About 665,500 people are poised to lose their CalFresh benefits statewide due to these expanded work requirements, according to the Legislative Analyst’s Office. In Santa Clara County, where more than 132,000 people relied on CalFresh last year, about 55,000 people are expected to lose their food benefits due to the changes.

For those on Medi-Cal, the University of California, Berkeley Labor Center estimates nearly 3 million fewer Californians will have Medi-Cal in 2028 due to the various rule changes, with 129,000 losing benefits in Santa Clara County. About 460,000 county residents were enrolled in Medi-Cal last October, the latest data available.

“The work requirements were not put in place to encourage people to work. The work requirements were put in place so that people would be thrown off of Medicaid,” Bob Brownstein, strategic advisor for nonprofit Working Partnerships USA, told San José Spotlight. “The budgeting is done based on the assumption that the work requirements are going to reduce the cost. If everybody met the requirements, there’d be no savings.”

The new Medi-Cal rules also call for renewals to happen every six months rather than annually, a change that increases the burden for people dependent on health care services such as cancer survivor Julie.

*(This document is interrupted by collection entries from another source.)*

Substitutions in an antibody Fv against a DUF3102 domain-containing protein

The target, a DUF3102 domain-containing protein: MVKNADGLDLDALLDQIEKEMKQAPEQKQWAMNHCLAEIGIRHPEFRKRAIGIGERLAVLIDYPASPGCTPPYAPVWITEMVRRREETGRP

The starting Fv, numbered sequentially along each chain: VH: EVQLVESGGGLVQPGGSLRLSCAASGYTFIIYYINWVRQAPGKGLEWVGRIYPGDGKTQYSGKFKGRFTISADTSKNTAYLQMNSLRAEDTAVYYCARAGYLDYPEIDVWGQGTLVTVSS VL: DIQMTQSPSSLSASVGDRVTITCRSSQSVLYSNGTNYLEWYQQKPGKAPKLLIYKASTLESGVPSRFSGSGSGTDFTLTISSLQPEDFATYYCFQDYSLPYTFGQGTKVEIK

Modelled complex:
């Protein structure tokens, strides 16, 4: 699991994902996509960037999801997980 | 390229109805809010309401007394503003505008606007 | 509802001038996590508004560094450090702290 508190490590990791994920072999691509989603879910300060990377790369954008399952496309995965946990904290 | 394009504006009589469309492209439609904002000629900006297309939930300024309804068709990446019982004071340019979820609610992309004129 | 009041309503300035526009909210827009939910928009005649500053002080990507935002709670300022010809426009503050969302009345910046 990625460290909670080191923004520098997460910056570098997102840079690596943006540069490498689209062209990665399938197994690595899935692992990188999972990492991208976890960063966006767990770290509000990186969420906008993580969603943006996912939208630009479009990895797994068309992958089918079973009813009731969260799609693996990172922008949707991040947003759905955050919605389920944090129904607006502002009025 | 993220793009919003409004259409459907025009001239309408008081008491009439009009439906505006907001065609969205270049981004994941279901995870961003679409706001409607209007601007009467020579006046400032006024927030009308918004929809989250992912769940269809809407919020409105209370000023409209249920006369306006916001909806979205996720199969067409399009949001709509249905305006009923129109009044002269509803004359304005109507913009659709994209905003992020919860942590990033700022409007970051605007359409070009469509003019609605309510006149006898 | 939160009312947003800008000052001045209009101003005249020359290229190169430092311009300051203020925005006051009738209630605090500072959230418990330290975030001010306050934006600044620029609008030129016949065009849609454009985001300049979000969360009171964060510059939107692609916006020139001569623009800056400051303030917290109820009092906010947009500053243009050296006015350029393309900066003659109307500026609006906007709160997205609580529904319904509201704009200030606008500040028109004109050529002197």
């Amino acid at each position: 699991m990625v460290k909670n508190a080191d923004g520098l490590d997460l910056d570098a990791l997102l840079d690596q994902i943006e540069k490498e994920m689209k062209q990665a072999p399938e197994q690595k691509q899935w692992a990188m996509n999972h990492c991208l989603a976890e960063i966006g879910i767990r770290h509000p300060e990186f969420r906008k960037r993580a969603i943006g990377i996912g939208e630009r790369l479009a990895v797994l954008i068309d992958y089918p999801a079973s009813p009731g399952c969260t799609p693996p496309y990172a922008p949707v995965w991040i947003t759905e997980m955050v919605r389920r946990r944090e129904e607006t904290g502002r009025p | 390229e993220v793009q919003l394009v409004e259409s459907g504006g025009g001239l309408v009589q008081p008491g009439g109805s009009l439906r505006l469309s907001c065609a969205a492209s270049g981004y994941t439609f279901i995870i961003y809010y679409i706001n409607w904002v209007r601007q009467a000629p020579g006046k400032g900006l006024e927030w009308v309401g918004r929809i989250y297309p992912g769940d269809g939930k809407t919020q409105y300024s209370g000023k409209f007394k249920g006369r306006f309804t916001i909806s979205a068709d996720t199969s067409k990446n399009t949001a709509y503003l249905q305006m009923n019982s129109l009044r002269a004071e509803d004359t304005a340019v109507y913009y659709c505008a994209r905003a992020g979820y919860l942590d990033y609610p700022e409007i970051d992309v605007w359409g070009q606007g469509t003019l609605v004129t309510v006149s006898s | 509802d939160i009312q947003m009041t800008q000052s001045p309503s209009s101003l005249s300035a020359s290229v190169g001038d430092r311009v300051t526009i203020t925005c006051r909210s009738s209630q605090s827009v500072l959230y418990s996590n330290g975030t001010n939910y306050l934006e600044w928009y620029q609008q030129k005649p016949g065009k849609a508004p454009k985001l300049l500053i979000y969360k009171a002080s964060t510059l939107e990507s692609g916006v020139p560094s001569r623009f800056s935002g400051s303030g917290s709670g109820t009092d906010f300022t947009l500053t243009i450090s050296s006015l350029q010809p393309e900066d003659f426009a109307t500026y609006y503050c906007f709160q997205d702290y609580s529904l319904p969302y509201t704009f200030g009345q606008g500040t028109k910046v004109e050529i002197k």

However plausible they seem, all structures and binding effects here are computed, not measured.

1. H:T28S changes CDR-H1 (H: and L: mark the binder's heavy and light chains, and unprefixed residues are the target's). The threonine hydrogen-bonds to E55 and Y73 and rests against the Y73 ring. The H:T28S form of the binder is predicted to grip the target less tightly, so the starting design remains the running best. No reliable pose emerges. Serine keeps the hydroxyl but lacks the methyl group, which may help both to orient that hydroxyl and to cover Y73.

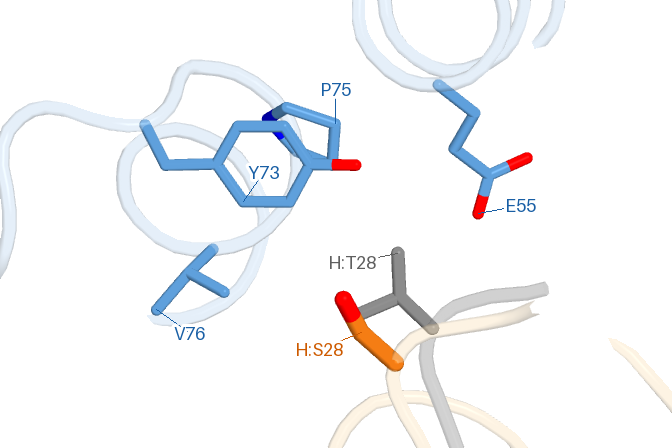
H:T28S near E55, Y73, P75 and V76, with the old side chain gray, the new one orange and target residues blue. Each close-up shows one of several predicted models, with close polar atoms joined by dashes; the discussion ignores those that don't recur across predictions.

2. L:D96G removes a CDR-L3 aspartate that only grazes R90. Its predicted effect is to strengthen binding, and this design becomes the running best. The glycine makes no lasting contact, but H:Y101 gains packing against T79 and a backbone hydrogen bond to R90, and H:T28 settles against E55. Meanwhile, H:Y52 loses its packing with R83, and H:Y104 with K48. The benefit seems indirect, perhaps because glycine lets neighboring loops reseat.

Julie, a county resident who asked to only use her first name for privacy reasons, was diagnosed with breast cancer in 2024 and has been cancer free since last year. But her life still revolves around doctor appointments to monitor any recurrence, a regimen of medications and regular blood work.

Though people with disabilities are exempt from work requirements and can continue to renew benefits once a year, Julie is unsure if she falls under that category. Because Medi-Cal is her lifeline, she will do whatever it takes to keep the benefits, she said. But she worries the new rules will make it harder for her to maintain continual service.

“Something that she’s worried about is not receiving their notice (of renewal in the mail) on time,” Julie told San José Spotlight in Spanish through a translator.

Jamie Winslow, 43, anticipates the new rules and work hours reporting will complicate a process that’s already challenging to navigate.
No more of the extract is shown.